Characterizing a Set of Popular Matchings Defined by Preference Lists with Ties
Tomomi Matsui, Takayoshi Hamaguchi
TL;DR
The paper addresses the problem of characterizing and computing popular matchings defined by preference lists with ties in a bipartite setting. It introduces a constructive characterization based on the first-choice graph $G_1$, a minimum $X$-cover of $G_1$, and the derived sets $\widetilde{P}$ and $\widetilde{E}$, proving that an applicant-complete matching is popular iff $M\subseteq \widetilde{E}$ and all posts in $\widetilde{P}$ are matched; popularity corresponds to optimality for a maximum-weight problem $MP$ on $G_2$, with a dual solution derived from the cover.
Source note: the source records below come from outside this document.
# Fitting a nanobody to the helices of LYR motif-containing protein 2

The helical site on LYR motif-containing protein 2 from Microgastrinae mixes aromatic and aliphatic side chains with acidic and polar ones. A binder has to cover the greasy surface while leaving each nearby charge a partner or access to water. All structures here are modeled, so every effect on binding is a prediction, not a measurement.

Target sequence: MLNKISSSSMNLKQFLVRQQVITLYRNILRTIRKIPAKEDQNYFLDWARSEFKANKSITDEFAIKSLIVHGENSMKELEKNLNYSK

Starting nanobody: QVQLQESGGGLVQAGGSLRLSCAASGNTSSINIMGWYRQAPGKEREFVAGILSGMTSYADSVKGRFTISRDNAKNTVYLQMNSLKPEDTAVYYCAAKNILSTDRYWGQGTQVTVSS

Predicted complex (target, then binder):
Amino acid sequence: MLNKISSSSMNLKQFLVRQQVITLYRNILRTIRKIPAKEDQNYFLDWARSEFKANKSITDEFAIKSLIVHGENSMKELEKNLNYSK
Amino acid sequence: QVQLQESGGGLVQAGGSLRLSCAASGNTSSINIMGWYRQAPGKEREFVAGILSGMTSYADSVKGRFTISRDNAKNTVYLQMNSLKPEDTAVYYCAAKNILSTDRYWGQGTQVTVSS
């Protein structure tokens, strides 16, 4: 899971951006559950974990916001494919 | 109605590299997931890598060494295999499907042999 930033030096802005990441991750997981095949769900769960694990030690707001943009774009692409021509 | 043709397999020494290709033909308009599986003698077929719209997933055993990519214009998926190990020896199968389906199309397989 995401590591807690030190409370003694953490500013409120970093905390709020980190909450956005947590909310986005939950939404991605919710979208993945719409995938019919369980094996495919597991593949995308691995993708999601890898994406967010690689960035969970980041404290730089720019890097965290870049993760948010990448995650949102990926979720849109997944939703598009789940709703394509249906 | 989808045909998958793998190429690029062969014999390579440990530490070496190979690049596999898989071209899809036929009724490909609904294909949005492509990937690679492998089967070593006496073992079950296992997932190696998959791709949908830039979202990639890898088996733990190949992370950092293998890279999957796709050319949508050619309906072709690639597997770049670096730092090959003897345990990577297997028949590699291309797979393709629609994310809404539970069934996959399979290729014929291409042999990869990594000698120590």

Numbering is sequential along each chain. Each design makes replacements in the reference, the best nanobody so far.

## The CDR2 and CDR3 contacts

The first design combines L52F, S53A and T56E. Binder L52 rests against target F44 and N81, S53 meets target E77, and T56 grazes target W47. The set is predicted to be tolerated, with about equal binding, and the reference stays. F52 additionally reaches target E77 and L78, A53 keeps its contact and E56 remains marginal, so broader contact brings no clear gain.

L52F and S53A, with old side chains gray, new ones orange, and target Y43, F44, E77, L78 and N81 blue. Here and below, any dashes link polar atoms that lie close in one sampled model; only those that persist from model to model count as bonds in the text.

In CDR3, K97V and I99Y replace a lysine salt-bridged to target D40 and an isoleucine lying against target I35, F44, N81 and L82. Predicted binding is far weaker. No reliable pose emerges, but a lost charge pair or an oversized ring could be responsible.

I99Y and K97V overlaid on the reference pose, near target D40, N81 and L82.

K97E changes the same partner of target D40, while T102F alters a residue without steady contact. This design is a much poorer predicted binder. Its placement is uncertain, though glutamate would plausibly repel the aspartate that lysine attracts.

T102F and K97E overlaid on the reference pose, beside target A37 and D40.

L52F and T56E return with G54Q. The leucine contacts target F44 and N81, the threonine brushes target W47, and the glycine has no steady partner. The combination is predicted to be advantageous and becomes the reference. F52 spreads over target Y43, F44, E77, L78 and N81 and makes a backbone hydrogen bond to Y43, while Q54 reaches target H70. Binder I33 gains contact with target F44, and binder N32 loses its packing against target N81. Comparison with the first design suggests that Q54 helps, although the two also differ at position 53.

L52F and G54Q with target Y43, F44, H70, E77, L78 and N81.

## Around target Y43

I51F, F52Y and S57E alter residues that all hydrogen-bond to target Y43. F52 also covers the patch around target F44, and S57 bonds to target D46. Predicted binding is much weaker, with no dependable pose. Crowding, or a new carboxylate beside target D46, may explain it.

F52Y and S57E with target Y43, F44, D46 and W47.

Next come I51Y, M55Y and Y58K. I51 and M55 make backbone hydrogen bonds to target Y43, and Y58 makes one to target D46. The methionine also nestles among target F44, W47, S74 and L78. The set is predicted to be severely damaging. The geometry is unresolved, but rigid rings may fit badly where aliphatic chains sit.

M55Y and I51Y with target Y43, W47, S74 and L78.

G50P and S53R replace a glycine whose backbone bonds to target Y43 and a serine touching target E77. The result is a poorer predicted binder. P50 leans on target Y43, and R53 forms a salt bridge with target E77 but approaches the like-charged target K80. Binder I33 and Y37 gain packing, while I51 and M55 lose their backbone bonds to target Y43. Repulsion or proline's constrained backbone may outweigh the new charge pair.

This leads to a reduction of the minimum-cost popular matching problem to a minimum-cost assignment problem $MCP$ on $E_2$, solvable in $O(n(n\log n+m))$ time via successive shortest paths, after constructing $\widetilde{P}$ and $\widetilde{E}$ in $O(\sqrt{n}m)$ time. The work thus provides a complete, efficient framework for identifying the set of popular matchings with ties and for computing a minimum-cost member, linking to classical matching and duality theory. Practical impact includes enabling polynomial-time solutions for cost-constrained popular matchings in settings with ties and offering avenues for enumeration and faster variants for special structures.
Abstract
In this paper, we give a simple characterization of a set of popular matchings defined by preference lists with ties. By employing our characterization, we propose a polynomial time algorithm for finding a minimum cost popular matching.